* Work order: Please keep to the lines below from the one with "The target was an" through the one with "The two are", and restate them word for word, ends included.

****************************************

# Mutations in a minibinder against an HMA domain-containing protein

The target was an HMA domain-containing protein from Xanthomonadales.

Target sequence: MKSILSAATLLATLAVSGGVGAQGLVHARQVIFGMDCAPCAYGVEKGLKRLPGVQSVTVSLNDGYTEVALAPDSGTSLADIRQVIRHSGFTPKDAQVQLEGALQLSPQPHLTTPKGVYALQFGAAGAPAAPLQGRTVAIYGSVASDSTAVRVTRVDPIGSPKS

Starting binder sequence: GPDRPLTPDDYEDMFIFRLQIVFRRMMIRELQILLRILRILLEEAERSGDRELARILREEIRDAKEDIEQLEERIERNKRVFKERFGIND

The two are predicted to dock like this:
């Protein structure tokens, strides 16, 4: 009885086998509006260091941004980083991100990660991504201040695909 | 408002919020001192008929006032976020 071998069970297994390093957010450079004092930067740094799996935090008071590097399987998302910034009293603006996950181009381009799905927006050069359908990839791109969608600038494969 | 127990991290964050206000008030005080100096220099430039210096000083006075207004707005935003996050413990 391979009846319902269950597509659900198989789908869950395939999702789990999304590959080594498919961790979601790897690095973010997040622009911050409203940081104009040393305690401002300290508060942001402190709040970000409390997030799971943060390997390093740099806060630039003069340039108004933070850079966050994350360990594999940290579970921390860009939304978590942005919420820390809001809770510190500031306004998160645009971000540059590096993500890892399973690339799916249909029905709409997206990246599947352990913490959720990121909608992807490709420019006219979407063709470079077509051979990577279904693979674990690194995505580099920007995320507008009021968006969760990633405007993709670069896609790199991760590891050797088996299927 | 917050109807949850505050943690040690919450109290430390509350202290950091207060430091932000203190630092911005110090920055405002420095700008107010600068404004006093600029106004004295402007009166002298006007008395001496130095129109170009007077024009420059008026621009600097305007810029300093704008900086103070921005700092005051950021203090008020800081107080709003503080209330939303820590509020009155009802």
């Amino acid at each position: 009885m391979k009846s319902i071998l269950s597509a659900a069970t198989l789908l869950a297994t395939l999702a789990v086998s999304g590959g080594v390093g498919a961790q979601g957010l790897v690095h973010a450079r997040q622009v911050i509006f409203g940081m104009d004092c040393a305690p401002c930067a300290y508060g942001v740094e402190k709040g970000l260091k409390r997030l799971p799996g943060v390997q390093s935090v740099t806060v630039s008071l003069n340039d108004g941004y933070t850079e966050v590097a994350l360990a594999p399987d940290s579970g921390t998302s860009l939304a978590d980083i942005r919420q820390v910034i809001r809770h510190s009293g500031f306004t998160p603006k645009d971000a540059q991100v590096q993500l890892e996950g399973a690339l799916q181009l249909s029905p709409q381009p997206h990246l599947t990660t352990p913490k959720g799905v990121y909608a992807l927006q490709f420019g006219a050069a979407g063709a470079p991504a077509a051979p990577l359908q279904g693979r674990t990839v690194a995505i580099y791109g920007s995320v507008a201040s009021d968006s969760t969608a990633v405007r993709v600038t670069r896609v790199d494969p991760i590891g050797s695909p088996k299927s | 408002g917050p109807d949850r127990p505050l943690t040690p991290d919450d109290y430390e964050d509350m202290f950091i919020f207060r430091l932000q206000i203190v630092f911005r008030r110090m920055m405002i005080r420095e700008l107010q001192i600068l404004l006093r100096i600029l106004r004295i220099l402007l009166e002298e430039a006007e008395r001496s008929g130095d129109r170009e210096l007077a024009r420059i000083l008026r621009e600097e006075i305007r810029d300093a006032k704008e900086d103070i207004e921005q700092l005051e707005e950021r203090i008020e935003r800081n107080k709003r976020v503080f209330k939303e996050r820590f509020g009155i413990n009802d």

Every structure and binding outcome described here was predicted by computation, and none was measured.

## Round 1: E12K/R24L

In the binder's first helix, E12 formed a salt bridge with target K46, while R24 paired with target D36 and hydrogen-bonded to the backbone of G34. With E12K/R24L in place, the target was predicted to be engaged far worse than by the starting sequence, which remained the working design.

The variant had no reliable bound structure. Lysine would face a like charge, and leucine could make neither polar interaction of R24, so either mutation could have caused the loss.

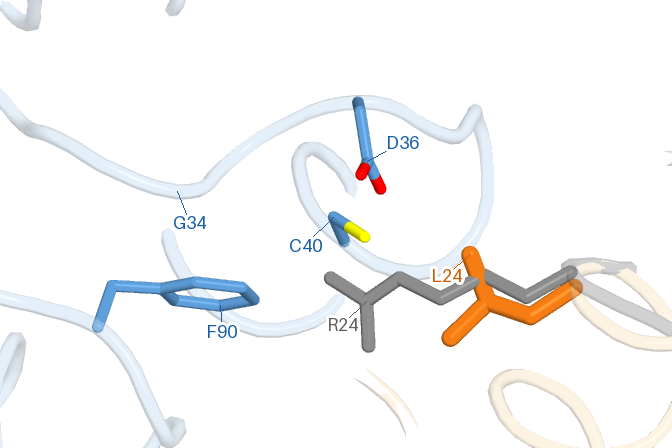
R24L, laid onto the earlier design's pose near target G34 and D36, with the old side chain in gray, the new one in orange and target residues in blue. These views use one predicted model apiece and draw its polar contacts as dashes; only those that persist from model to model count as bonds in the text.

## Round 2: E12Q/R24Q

****************************************

* Answer box:
The target was an HMA domain-containing protein from Xanthomonadales.

Target sequence: MKSILSAATLLATLAVSGGVGAQGLVHARQVIFGMDCAPCAYGVEKGLKRLPGVQSVTVSLNDGYTEVALAPDSGTSLADIRQVIRHSGFTPKDAQVQLEGALQLSPQPHLTTPKGVYALQFGAAGAPAAPLQGRTVAIYGSVASDSTAVRVTRVDPIGSPKS

Starting binder sequence: GPDRPLTPDDYEDMFIFRLQIVFRRMMIRELQILLRILRILLEEAERSGDRELARILREEIRDAKEDIEQLEERIERNKRVFKERFGIND

The two are predicted to dock like this:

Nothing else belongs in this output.